Как-то давно я познакомился с одним человеком, и в начале нашего знакомства, желая ему помочь, расска­зал ему о некоторых пережитых мной божественных событиях. Однако, вместо того чтобы поблагодарить Бога: «Боже, как мне тебя благодарить за это утеше­ние...» — и повергнуться в прах от благодарности, этот человек дал себе волю и стал вести себя с наглостью. Тогда я занял по отношению к нему строгую позицию. «Я помогу ему издалека, молитвой», — решил я. И по­ступил так не потому, что не любил этого человека, а потому, что такой образ поведения был ему на пользу. — Геронда, а если человек поймет свою ошибку и попросит прощения?

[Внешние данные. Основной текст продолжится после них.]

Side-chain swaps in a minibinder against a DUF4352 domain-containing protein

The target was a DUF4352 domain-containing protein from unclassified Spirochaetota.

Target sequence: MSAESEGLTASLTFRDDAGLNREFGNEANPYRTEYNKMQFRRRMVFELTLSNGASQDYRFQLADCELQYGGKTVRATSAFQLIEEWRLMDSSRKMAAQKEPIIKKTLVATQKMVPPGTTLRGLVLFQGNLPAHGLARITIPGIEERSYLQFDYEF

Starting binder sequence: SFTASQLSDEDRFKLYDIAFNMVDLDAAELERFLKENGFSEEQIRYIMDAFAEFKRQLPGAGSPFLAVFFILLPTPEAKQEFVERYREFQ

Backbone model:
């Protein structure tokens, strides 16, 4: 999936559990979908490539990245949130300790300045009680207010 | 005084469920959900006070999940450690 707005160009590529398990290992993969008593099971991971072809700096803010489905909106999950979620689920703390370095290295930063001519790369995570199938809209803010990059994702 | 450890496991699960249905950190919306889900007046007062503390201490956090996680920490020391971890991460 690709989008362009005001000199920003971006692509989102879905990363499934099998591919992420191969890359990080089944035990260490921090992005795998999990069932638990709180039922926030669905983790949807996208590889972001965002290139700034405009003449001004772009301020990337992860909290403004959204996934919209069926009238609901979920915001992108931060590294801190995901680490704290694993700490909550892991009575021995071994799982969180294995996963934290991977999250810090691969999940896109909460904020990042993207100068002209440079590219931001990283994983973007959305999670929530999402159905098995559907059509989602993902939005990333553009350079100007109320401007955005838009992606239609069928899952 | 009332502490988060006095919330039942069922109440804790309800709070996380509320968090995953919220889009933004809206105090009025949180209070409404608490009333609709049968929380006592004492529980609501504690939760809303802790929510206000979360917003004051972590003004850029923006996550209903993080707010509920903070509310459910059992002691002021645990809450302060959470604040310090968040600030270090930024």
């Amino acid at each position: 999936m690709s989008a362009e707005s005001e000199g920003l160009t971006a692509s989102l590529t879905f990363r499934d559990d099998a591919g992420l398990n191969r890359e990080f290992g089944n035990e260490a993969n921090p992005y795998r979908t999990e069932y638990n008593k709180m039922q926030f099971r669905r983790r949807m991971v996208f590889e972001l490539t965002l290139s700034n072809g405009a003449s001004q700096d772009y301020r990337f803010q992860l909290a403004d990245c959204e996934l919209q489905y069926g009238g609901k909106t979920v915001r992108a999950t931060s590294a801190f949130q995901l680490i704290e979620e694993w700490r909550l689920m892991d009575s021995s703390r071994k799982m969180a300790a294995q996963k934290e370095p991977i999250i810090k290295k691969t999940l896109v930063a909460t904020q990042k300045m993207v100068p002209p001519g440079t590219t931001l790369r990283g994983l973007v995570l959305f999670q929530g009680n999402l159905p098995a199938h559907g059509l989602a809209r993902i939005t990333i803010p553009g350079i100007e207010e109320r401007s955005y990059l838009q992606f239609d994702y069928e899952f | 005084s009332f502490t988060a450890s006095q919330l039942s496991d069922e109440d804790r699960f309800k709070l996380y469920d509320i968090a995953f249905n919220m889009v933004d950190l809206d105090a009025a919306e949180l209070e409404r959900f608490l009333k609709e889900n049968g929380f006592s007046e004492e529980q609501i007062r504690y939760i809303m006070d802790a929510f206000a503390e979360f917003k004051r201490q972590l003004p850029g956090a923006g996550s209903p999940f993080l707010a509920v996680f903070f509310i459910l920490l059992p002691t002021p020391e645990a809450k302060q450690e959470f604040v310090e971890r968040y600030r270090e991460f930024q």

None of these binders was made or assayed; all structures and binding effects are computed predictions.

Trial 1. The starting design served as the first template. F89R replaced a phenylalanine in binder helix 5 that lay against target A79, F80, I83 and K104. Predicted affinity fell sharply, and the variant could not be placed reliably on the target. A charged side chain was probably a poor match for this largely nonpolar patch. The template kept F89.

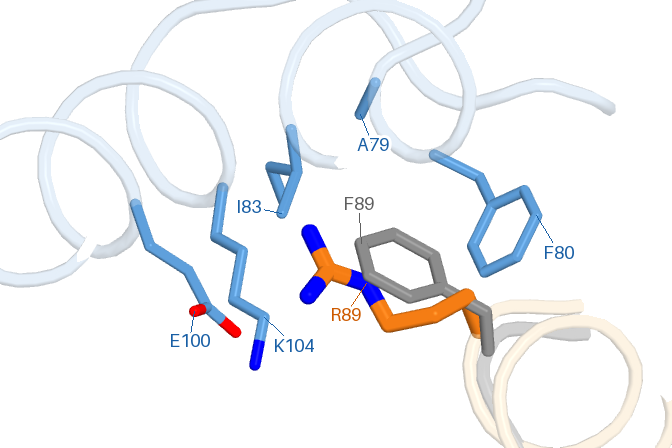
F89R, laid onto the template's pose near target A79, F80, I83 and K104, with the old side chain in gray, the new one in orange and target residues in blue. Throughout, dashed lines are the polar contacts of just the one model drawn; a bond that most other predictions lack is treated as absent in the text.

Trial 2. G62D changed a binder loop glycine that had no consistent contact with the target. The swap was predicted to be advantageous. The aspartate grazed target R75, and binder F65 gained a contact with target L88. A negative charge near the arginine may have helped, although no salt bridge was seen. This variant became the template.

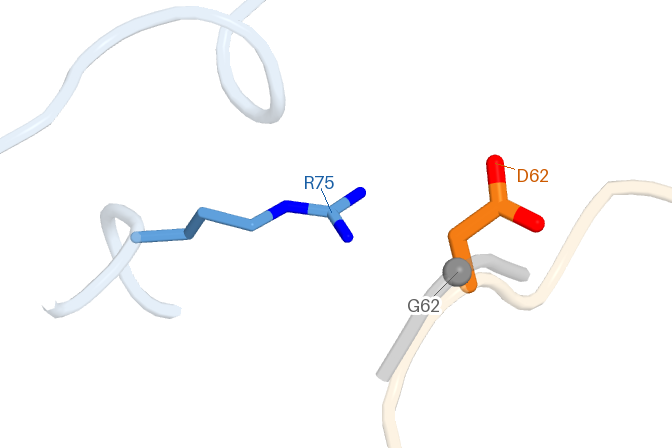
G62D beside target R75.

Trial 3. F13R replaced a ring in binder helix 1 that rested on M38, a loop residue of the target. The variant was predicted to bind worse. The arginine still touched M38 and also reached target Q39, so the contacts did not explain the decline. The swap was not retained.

— Если он ее поймет — дело другое. Тогда мы с ним
можем прийти к взаимному пониманию. В противном же
случае — если мое любочестие не идет ему на пользу, я не
нахожу в этом человеке отдачи и не чувствую, что нахо­жусь с ним в родстве. Если у человека есть любочестие,
смирение и нет наглости, то и ты по отношению к нему
ведешь себя просто. Со всеми людьми я вначале веду себя
с радушием и простотой. Я всецело отдаю себя другому,
чтобы он получил помощь, чтобы дать возможность разви­тия для [создавшейся между нами] атмосферы любви. А
потом потихоньку начинаю указывать человеку на его не­достатки. В зависимости от возраста моего собеседника я


смотрю на него как на моего брата, отца или деда. Я грею человека, как солнышко, чтобы наружу вылезли все змеи, скорпионы, жуки — то есть его страсти, — а затем помо­гаю человеку их умертвить. Однако если вижу, что этот человек не ценит [моей любви к нему] и не получает от моего поведения пользы, но, играя на моей простоте или моей истинной любви, начинает вести себя нагло, то поти­хоньку отхожу от него, чтобы он не стал еще более наг­лым. Но вначале я отдаю себя человеку всецело, и поэто­му моя совесть остается спокойной. Живя в монастыре Стомион, я взял к себе одного паренька, чтобы помочь ему и заодно выучить плотницкому ремеслу. Я относился к не­му по-доброму, считал его братом. Однако я видел в юно­ше некоторые качества, которые были мне не по душе. Однажды я его спросил: «Который час?» — «Час — у тебя в башке завяз!» — ответил он мне. Ну что же, тогда я по­думал: «Нет, в таком духе лучше дальше не продолжать. Надо и мне маленько кумекать своей «башкой», потому что иначе парень повреждается». Ведь я относился к нему так, что если бы у него было любочестие, то по [духовным] законам он должен был бы повергнуться от благодарнос­ти в прах. Однако я увидел, что он не вмещал, не понимал меня. И потом он ушел от меня сам. Я его не выгонял. Ви­дишь: терпение, любовь делают бесстыдного более бес­стыдным, а любочестного — более любочестным.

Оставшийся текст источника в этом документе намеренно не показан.